Dr. Murray taught in Yale’s history department for two years. In 1977, he took a position at Ohio State University as a professor of military history and related subjects. He was a senior fellow at the Naval War College from 1991 to 1992 and retired from Ohio State in 1995, taking the title of professor emeritus. He went on lecture at the Marine Corps University in Quantico, Va., and at the Army War College in Carlisle, Pa., during the late 1990s.
In “A War to Be Won: Fighting the Second World War” (2000), Dr. Murray and co-author Allan R. Millett received acclaim for delving deep into the successes and failures of U.S. generals while also re-examining the tactics used by Soviet commanders to disrupt the German advance.
As the wars in Iraq and Afghanistan wore on, Dr. Murray began increasingly focused on researching U.S. military struggles to quell insurgents and build effective alliances with local forces.
“Adaptation is a process conducted under the pressure of war,” wrote the journal Military History in a review of Dr. Murray’s book, “Military Adaptation in War: With Fear of Change” (2011). “The objective is to defeat an enemy, who in turn can be counted on to do the same thing to you.

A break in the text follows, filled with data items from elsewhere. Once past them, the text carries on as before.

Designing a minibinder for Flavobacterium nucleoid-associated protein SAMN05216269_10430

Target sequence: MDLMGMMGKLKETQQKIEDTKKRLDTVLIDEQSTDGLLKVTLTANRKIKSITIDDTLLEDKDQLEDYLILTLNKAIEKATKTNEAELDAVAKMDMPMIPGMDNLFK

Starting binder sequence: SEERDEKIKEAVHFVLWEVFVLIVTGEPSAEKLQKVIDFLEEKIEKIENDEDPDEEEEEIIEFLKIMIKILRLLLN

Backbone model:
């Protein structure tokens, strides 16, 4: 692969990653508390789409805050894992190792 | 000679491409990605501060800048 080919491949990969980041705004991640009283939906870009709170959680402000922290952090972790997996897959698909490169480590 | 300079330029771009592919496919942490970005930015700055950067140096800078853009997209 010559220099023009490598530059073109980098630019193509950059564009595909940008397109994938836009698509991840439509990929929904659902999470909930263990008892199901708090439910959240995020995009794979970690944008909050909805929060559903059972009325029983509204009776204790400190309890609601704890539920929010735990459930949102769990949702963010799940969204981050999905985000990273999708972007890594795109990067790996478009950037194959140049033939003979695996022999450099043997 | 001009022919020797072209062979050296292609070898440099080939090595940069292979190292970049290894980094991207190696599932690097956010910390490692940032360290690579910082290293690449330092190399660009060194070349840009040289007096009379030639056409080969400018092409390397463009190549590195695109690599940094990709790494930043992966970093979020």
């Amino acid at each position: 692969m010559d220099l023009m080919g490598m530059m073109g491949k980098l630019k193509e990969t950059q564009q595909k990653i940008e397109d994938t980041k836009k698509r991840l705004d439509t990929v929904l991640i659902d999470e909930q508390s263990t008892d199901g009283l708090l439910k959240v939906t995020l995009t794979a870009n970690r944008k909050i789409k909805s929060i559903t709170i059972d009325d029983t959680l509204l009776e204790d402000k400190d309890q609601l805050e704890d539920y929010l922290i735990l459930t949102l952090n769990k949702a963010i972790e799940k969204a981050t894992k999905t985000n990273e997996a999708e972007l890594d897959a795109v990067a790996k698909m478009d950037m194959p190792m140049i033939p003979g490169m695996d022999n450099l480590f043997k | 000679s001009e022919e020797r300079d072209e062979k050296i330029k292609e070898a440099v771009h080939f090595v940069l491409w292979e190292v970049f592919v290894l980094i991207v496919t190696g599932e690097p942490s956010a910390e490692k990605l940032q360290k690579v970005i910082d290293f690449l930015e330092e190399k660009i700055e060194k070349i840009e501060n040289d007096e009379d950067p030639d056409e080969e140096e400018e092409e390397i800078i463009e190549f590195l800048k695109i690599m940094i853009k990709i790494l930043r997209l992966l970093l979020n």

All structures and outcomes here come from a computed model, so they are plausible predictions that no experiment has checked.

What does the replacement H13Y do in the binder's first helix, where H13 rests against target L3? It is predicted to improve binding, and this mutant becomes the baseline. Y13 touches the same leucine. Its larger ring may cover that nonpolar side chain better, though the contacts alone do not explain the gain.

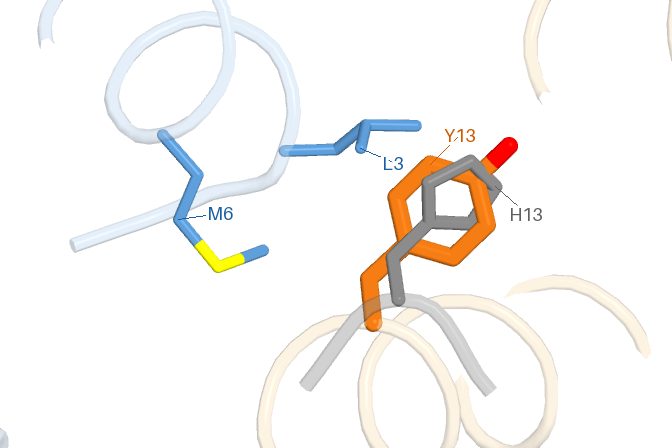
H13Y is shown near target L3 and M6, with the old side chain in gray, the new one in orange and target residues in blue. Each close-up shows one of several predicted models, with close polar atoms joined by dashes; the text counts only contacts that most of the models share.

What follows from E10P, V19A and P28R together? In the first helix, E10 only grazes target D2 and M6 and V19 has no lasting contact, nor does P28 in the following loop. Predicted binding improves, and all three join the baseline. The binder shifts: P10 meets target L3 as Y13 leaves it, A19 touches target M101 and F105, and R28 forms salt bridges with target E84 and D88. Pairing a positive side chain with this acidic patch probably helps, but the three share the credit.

The margin for error is always slim, and as the saying goes, ‘The enemy always gets a vote.’”
Dr. Murray’s marriage to Marjorie Foster ended in divorce. Survivors include his wife of 30 years, Lesley Smith; a son and daughter from his first marriage, and five grandchildren.

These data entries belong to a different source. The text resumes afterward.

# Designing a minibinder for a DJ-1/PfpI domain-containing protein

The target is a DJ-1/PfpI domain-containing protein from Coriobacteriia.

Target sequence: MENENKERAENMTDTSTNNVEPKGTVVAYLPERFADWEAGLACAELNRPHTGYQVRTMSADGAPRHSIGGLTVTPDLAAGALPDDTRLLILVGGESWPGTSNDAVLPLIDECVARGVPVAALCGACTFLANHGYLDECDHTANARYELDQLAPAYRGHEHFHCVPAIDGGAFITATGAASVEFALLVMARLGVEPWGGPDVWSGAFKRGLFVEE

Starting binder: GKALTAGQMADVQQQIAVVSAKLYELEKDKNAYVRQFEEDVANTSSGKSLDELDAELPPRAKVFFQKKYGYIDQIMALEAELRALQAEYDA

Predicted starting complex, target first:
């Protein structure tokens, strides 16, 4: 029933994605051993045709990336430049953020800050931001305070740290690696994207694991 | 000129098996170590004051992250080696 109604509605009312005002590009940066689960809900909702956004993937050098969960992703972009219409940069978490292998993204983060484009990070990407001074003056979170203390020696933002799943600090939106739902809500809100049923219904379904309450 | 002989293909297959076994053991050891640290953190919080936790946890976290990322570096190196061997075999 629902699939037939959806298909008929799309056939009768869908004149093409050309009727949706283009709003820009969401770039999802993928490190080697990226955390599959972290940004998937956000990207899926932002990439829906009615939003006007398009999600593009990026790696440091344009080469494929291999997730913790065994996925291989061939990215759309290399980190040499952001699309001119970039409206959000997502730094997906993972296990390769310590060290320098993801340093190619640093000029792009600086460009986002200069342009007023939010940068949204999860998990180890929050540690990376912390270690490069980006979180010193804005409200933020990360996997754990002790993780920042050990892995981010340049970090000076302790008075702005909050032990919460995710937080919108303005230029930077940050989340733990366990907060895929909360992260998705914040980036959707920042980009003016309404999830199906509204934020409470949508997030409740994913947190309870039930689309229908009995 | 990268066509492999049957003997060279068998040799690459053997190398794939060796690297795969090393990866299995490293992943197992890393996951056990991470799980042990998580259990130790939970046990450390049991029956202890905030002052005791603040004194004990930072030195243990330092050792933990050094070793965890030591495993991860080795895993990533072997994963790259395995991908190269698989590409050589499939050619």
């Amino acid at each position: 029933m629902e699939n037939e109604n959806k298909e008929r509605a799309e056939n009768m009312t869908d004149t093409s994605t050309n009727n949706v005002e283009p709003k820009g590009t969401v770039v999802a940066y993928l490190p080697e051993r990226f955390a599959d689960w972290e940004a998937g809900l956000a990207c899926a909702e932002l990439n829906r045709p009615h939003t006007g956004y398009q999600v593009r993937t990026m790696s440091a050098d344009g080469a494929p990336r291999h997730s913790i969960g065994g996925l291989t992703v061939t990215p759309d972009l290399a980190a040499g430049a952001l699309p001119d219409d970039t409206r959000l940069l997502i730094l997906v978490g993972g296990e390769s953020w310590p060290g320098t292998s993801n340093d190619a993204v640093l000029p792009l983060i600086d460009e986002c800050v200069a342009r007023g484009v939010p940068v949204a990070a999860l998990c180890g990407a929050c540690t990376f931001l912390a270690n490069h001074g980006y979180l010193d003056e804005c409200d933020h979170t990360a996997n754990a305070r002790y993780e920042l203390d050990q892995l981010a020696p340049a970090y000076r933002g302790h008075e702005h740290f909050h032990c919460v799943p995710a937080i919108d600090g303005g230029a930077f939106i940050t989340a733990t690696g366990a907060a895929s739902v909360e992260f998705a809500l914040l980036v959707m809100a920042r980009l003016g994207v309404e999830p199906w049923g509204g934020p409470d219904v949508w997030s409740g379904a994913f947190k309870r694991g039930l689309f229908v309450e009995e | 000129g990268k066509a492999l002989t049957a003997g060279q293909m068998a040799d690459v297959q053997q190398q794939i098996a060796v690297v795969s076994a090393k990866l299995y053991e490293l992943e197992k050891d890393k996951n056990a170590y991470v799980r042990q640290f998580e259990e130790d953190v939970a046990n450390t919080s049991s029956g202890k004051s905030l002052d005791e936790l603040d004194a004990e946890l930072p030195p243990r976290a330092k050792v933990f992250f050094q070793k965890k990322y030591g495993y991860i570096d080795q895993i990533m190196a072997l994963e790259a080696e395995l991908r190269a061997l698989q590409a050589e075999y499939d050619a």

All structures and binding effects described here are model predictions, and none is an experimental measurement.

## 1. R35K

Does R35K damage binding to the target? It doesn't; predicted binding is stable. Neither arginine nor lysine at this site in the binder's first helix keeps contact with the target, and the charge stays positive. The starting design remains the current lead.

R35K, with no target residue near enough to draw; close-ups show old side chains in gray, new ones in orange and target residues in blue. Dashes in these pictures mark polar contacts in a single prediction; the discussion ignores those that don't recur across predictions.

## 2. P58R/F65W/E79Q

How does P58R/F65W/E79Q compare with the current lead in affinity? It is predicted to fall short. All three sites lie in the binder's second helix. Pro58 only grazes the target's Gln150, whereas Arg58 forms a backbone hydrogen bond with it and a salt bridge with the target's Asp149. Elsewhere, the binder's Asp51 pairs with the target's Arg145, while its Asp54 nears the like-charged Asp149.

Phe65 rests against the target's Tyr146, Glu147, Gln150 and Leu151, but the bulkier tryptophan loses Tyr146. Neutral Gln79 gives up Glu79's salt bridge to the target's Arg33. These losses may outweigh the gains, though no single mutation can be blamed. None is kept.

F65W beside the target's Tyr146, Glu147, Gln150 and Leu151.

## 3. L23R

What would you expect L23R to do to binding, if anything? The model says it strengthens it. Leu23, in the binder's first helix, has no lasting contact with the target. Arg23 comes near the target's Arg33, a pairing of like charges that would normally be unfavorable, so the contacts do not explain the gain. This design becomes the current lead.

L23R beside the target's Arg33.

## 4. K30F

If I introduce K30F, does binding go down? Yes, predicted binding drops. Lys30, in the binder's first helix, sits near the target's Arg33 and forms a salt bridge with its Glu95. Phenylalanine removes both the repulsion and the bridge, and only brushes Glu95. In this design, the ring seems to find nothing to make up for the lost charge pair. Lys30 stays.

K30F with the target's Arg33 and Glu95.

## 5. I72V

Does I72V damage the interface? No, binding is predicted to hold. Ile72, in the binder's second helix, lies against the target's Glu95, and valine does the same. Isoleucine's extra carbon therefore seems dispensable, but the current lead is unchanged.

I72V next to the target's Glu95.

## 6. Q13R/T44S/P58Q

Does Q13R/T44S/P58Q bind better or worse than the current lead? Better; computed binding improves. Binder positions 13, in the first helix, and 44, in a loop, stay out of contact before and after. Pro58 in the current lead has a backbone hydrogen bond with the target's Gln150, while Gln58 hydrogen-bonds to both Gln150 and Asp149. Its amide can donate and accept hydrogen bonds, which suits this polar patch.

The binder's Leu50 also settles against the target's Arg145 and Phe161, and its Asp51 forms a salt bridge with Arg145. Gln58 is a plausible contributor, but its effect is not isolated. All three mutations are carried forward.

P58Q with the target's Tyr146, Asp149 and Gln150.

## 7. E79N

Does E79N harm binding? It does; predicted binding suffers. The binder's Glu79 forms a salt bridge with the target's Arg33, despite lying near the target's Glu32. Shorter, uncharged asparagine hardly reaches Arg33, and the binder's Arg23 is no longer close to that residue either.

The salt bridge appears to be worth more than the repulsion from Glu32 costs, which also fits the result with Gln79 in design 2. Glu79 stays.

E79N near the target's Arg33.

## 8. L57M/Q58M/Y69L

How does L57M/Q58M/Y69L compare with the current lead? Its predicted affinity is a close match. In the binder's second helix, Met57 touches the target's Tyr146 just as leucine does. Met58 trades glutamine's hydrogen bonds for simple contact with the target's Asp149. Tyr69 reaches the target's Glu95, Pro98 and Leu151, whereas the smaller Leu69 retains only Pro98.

In one of Dr. Murray’s last essays for the Hoover Institution, he evaluated various possible scenarios in Ukraine. In every prediction by Dr. Murray, Russia and the West remain on their side of a military and political fault line.
“Thus, whatever the outcome of the current conflict in Ukraine,” he wrote in July, “the Ukrainians and the Americans can only look forward to a hostile Russia that will require the full political, strategic, and military attention of the United States and NATO.”